Итак, вот мои записи про Гонорию Глоссоп, сделанные в тот период, когда я по причинам, от меня не зависящим, был с нею помолвлен.
«Гонория Глоссоп, — пишу я, — это одна из тех неутомимых атлетических девиц, которые имеют телосложение борца в среднем весе и смеются смехом, похожим на грохот „Шотландского экспресса“, проносящегося под мостом. У меня она вызывала острое желание улизнуть в погреб и затаиться там до тех пор, пока не дадут отбой».
Так что легко понять отказ Мертл, леди Чаффнел, вступить в брачный союз с сэром Родериком, покуда вышеозначенная особа остается членом семьи. Ее твердая позиция в этом случае, я так считаю, делает честь ее здравому уму.
Но тут мне пришел в голову один вопрос, которым я часто задаюсь, когда Дживс сообщает мне чужие семейные тайны.

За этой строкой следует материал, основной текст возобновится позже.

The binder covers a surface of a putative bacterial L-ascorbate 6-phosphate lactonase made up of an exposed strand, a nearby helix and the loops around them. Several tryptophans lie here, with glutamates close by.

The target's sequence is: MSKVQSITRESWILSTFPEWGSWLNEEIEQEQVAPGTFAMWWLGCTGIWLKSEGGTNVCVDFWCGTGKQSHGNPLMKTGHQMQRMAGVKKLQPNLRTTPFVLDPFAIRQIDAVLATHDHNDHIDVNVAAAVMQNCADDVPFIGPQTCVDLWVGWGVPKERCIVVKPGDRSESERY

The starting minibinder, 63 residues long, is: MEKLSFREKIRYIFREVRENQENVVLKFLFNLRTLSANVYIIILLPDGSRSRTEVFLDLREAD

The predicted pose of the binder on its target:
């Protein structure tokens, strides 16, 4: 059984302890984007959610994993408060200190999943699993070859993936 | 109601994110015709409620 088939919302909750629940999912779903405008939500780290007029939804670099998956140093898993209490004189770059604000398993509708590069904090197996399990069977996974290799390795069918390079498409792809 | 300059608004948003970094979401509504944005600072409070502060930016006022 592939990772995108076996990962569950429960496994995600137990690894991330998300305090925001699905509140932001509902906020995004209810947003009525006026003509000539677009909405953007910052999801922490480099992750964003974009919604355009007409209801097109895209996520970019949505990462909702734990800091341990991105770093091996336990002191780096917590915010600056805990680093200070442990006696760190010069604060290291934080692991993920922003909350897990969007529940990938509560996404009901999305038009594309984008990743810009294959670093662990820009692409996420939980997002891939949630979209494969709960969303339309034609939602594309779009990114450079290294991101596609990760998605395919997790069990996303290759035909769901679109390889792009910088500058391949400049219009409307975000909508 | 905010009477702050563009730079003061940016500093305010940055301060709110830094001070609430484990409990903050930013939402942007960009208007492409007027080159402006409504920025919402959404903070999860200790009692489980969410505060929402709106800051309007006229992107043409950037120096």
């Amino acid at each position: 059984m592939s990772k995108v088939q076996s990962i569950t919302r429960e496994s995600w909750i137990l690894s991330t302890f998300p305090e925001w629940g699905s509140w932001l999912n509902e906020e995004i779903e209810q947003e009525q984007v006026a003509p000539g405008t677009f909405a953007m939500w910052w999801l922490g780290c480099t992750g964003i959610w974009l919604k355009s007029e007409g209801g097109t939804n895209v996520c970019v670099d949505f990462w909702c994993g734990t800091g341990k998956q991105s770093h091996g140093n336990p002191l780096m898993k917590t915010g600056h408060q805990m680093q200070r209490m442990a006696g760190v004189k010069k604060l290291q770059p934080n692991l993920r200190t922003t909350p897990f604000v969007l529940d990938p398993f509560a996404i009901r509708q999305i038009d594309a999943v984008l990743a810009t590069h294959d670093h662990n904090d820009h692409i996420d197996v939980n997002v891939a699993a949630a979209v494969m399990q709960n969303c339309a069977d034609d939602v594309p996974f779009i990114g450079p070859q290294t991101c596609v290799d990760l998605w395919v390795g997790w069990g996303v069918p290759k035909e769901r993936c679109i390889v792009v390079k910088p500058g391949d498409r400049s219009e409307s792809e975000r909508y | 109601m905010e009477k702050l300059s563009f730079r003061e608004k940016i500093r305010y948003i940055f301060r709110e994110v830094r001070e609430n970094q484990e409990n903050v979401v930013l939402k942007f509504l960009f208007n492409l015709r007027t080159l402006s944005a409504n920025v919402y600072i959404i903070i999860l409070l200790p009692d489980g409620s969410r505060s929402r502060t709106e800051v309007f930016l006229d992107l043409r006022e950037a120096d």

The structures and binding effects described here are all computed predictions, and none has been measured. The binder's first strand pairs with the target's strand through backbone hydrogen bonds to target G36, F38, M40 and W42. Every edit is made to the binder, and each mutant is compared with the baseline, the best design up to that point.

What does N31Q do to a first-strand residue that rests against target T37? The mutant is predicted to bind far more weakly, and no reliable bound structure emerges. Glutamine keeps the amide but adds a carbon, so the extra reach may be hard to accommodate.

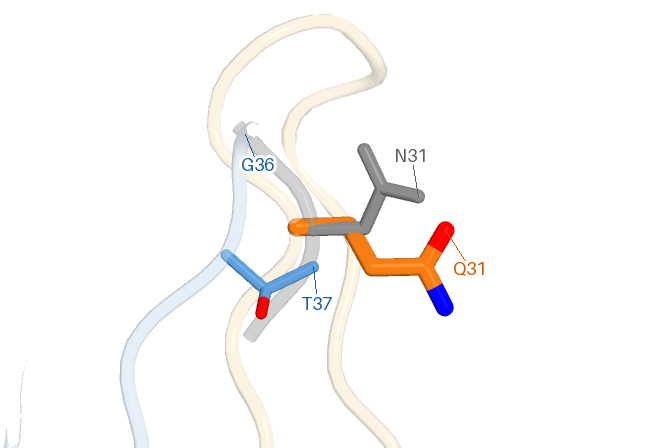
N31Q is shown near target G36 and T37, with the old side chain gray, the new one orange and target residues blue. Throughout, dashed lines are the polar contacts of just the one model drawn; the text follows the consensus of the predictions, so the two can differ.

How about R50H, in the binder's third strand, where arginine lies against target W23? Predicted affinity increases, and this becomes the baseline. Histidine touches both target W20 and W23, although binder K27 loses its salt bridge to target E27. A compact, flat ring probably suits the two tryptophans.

— А вы-то откуда все это знаете, Дживс? Он что, обращался к вам за советом? — спрашиваю. Я ведь знал, какая у него широкая практика консультанта по всем вопросам. «Посоветуйтесь с Дживсом» — самый распространенный лозунг в среде моих знакомых, возможно, что и сэр Родерик Глоссоп, попав в переплет, решил обратиться со своими трудностями к нему. Дживс, он как Шерлок Холмс, к нему приходят за помощью даже члены самого высшего общества. И очень может быть, что, уходя, дарят в знак признательности драгоценные табакерки, почем мне знать.
Но оказалось, что догадка моя неверна.
— Нет, сэр. Сэр Родерик не удостоил меня своим доверием.
— Как же вы узнали про его семейные дела? Это что, экстра-что-то-там-такое?
— Экстрасенсорное восприятие? Нет, сэр. Я вчера пролистал нашу клубную книгу на букву «Г».